Single by Moxy Früvous

from the album Bargainville
- Released: 1993
- Genre: Folk rock, comedy rock
- Length: 2:33
- Label: Warner Music Canada

Moxy Früvous singles chronology
| "Stuck in the 90's" (1993) | "My Baby Loves a Bunch of Authors" (1993) | "Fell in Love" (1994) |

= My Baby Loves a Bunch of Authors =

"My Baby Loves a Bunch of Authors" is a song by Canadian folk group Moxy Früvous. It was commissioned by the Canadian Broadcasting Company, written for the CBC Radio show Later the Same Day, as a comment on the Toronto International Festival of Authors in November 1991. It mentions famous authors, many Canadian.

The song was first recorded for their self-titled independent cassette in 1992. It was re-recorded in 1993 for their debut album, Bargainville, with a few changes to the lyrics, including the replacement of some authors with others. The Bargainville version is the one best known to fans, and was also the one performed live by the band, as on their live album Live Noise. The Bargainville version was released as the second single from the album, and reached #1 on the RPM Canadian Content chart.

The song tells the story of a man whose girlfriend seems to be more interested in books than in him. The man is frustrated when he starts having other reading-related problems (such as his doctor delaying their appointment until after he finishes his book, and his relationship counsellor giving him a bunch of books to read). Eventually he comes around, however, when he and his significant other attend an author's night event where they meet and party with several famous authors, leading the singer to declare, "these writer types are a scream!" The band tweaked the song in reaction to events. The Robertson Davies couplet was originally "Who needs a shave? He's/Robertson Davies!" After the author's death in 1995, the band replaced the word "shave" with "grave."

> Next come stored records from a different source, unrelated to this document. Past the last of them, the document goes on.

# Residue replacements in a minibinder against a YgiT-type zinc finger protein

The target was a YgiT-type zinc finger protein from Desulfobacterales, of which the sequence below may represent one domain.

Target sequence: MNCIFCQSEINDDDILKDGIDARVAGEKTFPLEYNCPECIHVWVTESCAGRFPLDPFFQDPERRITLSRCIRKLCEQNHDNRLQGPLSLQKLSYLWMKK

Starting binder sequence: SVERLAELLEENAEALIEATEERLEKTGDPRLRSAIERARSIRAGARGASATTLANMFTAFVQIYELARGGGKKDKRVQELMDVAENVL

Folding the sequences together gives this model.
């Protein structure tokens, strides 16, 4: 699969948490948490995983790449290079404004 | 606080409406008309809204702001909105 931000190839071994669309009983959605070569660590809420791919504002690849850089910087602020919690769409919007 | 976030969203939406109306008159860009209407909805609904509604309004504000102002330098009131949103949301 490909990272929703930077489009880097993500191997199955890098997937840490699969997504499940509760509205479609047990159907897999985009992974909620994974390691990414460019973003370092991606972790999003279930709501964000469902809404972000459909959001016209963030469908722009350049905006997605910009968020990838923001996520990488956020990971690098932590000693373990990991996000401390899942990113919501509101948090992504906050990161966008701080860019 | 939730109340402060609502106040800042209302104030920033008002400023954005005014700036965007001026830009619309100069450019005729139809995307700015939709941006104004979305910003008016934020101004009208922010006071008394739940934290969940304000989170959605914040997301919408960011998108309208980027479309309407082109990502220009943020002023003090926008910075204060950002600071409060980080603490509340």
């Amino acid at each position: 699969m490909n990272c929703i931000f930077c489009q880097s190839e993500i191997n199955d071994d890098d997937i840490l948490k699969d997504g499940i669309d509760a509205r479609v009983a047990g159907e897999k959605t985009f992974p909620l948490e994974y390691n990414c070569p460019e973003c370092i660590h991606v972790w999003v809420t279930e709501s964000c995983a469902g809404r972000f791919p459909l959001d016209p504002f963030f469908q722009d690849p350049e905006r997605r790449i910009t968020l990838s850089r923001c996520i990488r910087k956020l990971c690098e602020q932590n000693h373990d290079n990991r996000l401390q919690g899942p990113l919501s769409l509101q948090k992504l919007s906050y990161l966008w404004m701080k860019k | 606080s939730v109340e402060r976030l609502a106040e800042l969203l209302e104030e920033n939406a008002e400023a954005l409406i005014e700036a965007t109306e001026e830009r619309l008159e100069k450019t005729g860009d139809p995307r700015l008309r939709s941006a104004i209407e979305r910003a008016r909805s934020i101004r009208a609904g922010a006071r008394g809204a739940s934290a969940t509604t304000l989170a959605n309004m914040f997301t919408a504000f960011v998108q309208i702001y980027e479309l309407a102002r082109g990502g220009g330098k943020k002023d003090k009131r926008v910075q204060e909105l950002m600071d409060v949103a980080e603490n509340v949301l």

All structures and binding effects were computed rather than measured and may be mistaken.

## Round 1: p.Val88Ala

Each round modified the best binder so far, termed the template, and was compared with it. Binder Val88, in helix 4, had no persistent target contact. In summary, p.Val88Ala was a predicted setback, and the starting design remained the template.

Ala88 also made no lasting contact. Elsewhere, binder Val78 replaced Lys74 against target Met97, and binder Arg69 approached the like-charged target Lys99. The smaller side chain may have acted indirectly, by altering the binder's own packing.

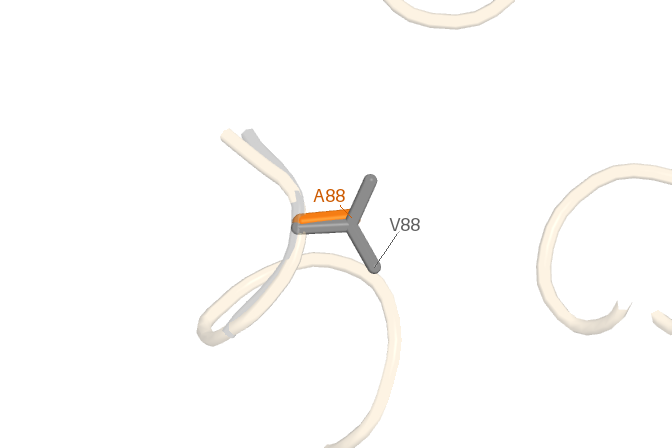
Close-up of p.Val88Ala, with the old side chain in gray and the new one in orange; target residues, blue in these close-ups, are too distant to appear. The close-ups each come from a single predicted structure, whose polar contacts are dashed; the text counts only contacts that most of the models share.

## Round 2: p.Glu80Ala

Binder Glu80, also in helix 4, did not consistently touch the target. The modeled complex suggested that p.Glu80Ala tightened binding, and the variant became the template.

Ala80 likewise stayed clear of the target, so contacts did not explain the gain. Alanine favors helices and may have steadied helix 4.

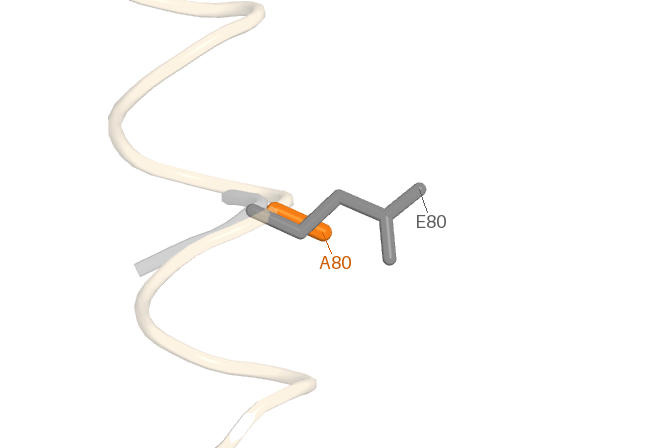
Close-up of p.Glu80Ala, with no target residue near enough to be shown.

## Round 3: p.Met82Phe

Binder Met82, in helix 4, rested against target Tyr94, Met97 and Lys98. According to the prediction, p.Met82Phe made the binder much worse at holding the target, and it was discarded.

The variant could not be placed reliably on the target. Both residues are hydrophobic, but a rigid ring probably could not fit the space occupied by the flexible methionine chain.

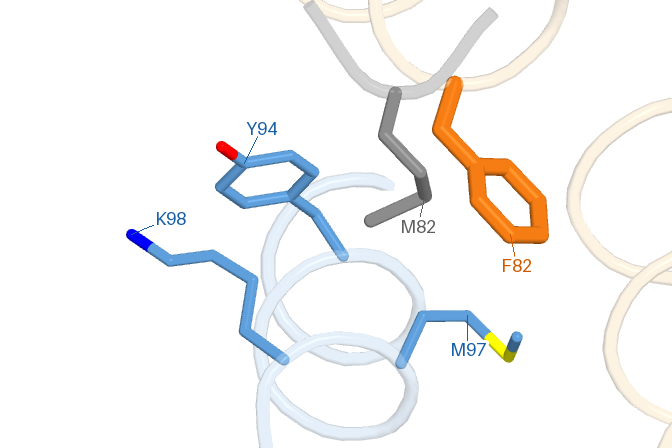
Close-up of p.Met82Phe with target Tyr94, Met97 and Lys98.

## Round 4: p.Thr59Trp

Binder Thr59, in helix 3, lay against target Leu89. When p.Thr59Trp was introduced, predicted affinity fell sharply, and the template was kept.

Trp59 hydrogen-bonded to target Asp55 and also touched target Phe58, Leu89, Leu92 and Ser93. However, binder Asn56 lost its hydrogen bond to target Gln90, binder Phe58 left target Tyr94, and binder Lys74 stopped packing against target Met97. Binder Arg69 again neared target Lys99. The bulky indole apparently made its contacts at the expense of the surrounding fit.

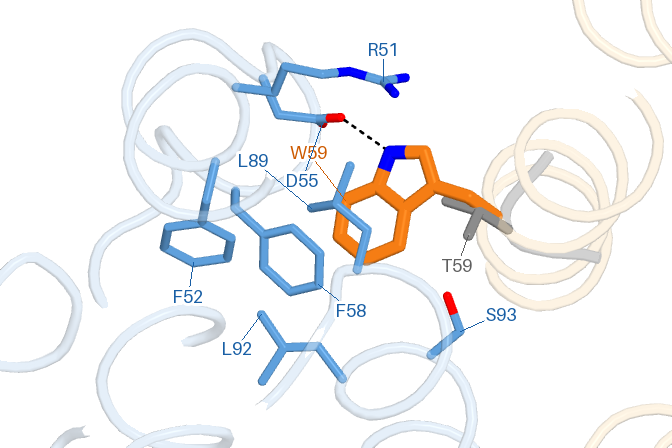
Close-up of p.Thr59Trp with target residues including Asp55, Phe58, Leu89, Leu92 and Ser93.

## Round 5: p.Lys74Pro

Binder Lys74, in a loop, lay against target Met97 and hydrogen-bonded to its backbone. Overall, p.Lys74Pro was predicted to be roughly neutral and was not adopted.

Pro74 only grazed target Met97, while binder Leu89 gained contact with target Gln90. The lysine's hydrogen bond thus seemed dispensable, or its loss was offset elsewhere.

==Authors mentioned in the song==
In the album version, the authors mentioned are, in order:

- Gabriel García Márquez
- William S. Burroughs (not in the original version)
- bell hooks (Jane Rule in the original version)
- Pierre Berton
- Mario Puzo (Daniel Richler in the original version)
- W.P. Kinsella
- Margaret Atwood
- Robertson Davies (mentioned twice in the original version)
- Michael Ondaatje
- Doris Lessing

The tabloid newspaper, the Toronto Sun, is also mentioned.